To be sure, Phillips could be intemperate in his rhetoric—comparing the South, for instance, to a giant brothel for its subjugation of female slaves. And his refusal to endorse Abraham Lincoln for a second term--even after the President had issued the Emancipation Proclamation, and the only conceivable alternative was a Democratic Party and candidate (George McClellan) with no real interest in doing anything about slavery--makes you wonder if he was willing to lose all in an effort to gain all--a stance that will seem quite familiar to those on left-wing Democrats today so sorely disappointed with Barack Obama that they're thinking of throwing their votes away in the next election. (Even as Phillips mourned Lincoln’s assassination, he reflected that perhaps his death had removed one of the most formidable foes of a universal franchise for freedmen--a thought that turned out to be unbelievably mistaken when the President’s successor, Andrew Johnson, turned out to be not merely considerably worse but positively reactionary. There is an excellent chance, of course, for the same outcome in 2012.)

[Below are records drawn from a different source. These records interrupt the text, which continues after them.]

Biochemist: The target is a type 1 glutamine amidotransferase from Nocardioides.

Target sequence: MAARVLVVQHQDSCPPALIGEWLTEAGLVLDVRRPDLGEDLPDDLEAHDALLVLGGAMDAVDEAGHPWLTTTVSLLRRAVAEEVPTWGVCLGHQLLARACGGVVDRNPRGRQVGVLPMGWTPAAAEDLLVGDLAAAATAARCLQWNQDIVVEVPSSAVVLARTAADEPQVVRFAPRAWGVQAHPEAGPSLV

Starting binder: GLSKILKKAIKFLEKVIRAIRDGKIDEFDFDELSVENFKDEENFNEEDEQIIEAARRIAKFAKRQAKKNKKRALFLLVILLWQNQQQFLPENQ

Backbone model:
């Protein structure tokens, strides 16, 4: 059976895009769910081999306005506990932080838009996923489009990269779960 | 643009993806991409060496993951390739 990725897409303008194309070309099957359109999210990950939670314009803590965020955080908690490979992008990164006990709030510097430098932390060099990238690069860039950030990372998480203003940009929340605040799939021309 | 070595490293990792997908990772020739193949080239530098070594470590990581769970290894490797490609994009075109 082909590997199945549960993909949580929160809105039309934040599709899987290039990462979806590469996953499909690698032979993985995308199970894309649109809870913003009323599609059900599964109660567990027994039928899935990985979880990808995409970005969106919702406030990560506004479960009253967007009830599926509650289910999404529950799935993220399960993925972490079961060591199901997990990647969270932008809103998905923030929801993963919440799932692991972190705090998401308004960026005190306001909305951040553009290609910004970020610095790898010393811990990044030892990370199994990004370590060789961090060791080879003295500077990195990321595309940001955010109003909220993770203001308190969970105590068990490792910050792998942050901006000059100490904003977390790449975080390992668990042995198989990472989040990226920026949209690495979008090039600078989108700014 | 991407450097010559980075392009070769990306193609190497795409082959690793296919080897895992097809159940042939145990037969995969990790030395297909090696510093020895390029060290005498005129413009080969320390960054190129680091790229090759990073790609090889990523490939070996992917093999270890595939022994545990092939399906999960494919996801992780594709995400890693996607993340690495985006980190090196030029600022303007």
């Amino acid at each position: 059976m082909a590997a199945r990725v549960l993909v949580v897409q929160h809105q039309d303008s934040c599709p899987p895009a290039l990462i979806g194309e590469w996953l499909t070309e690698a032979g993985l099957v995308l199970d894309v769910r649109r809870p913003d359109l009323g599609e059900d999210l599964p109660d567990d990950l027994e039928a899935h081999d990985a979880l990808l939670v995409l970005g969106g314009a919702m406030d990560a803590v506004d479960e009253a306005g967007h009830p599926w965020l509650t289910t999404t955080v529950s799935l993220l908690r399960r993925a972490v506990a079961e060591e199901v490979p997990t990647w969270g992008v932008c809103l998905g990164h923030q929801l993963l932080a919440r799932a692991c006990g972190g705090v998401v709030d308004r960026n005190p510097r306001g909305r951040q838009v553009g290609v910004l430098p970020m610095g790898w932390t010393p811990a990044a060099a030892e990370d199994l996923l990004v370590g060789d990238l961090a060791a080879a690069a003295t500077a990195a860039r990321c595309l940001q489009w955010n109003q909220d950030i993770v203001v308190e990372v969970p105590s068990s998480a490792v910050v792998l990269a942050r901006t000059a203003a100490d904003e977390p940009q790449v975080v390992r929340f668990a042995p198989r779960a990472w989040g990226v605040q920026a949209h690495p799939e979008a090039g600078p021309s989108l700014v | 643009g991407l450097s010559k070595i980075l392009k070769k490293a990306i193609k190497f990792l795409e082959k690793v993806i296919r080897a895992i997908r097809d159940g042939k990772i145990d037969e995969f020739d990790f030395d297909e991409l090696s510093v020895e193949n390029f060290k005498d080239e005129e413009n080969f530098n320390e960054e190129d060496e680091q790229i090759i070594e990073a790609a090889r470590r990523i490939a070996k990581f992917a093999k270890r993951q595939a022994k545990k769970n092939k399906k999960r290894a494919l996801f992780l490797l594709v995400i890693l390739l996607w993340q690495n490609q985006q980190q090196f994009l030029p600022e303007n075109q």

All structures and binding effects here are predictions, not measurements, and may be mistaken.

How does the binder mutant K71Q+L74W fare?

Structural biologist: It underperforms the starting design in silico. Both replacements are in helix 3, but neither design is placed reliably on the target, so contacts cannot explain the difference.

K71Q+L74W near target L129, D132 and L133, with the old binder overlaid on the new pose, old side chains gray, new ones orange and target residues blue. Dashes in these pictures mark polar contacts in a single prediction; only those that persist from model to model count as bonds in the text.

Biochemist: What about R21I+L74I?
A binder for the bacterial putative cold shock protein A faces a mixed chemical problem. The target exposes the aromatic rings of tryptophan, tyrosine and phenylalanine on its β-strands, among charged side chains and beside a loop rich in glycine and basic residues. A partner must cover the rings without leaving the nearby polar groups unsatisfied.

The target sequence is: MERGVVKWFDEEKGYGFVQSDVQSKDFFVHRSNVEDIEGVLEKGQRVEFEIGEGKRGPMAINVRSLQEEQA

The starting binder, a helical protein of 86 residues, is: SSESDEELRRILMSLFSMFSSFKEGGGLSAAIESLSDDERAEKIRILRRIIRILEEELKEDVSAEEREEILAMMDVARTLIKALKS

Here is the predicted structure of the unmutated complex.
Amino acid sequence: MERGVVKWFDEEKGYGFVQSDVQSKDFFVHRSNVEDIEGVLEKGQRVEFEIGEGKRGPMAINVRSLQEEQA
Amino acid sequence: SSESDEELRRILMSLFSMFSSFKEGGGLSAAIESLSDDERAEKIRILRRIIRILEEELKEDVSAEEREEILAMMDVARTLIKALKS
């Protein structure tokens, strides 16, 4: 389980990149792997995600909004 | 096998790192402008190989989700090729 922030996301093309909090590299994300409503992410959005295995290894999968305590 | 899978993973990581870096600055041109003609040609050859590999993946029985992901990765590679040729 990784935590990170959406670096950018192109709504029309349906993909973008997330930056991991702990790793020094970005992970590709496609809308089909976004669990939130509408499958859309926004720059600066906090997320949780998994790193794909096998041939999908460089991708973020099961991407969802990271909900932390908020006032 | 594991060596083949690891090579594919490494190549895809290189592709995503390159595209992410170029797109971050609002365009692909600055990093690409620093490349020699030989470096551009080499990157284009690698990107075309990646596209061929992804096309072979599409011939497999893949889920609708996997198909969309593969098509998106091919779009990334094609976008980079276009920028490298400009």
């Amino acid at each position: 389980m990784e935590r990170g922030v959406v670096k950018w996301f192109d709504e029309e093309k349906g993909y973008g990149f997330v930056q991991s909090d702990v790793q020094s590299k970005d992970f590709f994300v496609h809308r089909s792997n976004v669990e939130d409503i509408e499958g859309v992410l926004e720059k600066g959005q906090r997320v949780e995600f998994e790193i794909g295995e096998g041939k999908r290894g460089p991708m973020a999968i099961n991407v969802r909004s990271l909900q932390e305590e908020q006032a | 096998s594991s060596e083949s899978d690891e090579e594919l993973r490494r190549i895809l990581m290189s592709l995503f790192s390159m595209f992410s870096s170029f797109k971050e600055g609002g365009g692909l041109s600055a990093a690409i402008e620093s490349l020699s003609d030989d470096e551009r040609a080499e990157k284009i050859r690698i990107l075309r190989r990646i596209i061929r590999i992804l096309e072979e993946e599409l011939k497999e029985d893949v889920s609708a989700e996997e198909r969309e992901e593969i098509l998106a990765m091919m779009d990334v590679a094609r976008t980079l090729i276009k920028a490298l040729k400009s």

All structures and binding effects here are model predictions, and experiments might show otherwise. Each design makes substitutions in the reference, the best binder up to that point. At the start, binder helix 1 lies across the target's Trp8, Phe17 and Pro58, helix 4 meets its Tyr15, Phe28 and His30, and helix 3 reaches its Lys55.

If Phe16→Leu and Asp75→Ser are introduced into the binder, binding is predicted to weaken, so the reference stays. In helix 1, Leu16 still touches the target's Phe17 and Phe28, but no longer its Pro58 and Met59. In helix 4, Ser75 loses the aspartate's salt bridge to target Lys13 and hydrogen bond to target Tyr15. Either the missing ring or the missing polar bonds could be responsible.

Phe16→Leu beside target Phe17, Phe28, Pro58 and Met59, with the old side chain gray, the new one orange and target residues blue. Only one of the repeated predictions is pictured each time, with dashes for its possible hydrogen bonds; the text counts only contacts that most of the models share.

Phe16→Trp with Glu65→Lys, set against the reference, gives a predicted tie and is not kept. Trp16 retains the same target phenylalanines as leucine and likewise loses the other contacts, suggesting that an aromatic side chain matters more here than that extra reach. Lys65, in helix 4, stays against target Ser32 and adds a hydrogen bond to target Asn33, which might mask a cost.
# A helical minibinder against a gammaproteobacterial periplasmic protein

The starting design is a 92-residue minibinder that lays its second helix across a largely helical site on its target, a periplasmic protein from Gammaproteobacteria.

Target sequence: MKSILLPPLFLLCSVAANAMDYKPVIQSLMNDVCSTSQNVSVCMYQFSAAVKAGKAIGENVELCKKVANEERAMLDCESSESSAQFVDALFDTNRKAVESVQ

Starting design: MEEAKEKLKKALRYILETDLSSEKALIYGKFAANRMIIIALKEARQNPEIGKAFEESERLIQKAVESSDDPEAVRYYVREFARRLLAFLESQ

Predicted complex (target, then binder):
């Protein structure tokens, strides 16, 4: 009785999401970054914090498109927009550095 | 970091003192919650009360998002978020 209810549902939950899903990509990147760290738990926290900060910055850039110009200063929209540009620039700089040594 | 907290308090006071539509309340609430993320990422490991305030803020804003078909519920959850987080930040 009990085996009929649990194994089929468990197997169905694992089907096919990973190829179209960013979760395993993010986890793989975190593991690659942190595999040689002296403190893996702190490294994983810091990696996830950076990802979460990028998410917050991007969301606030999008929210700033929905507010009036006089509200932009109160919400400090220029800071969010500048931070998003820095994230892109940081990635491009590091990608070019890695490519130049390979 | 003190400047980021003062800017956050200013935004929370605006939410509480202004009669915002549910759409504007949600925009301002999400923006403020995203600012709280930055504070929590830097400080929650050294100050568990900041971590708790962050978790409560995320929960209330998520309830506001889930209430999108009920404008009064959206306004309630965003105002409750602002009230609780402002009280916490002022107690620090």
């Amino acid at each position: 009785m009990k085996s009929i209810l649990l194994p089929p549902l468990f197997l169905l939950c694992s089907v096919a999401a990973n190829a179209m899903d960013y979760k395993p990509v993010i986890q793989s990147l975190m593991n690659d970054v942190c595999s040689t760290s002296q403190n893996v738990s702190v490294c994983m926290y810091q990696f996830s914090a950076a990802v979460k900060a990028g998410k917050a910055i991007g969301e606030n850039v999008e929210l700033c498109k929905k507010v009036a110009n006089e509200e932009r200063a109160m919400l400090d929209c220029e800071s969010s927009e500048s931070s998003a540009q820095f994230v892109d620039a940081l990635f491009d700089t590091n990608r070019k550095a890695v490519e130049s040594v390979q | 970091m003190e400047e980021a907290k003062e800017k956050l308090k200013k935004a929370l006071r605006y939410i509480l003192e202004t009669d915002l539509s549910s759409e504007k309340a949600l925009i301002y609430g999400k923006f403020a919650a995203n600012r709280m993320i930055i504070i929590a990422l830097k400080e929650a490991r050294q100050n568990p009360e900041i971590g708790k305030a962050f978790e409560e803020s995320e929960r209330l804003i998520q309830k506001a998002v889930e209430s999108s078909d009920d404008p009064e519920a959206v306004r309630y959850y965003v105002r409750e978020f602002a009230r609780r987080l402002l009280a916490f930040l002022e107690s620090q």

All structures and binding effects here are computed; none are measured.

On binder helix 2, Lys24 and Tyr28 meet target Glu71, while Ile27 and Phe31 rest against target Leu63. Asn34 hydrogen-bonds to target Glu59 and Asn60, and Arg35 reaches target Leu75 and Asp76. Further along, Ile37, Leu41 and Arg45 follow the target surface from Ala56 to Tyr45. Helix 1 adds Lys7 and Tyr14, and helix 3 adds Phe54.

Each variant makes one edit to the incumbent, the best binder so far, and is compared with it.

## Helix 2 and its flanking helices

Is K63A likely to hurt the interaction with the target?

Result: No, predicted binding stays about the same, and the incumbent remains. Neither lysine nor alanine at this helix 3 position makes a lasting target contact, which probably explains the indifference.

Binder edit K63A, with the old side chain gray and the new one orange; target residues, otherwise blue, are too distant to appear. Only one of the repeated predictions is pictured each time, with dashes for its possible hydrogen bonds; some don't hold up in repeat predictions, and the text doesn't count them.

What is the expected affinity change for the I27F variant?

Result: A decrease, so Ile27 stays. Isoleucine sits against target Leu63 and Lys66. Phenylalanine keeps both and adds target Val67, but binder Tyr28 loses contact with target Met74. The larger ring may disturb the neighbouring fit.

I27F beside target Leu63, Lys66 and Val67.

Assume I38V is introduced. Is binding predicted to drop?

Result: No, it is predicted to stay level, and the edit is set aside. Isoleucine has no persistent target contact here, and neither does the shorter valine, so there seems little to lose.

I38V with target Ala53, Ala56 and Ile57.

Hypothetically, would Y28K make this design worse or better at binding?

Yet the movements that Phillips supported, considered decidedly fringe at the time--abolitionism, women’s suffrage, Irish independence, and the rights of labor--would in time carry the day. Unlike many in the Republican Party, he did not abandon the struggle for equal rights when the Civil War was over, but pressed on to strike at the gap between rich and poor that was already opening up at the dawn of the Gilded Age. “The social civilization which condemns every third man in it to be below the average in the nourishment God prepared for him, did not come from above; it came from below; and the sooner it goes down, the better,” he told the International Grand Lodge of the Knights of Saint Crispin in April 1872.
He used another argument, in this same address on “The Labor Question,” that echoes strongly today: “Let the debts of the country be paid, abolish the banks, and let the government lend every Illinois farmer (if he wants it), who is now borrowing money at ten per cent, money on the half-value of his land at three per cent. The same policy that gave a million acres to the Pacific Railroad, because it was a great national effort, will allow of our lending Chicago twenty millions of money, at three per cent, to rebuild it.”
It’s not hard to think of what Phillips would say today: If we can bail out Wall Street, can’t those Americans who have seen their homes foreclosed be helped, too?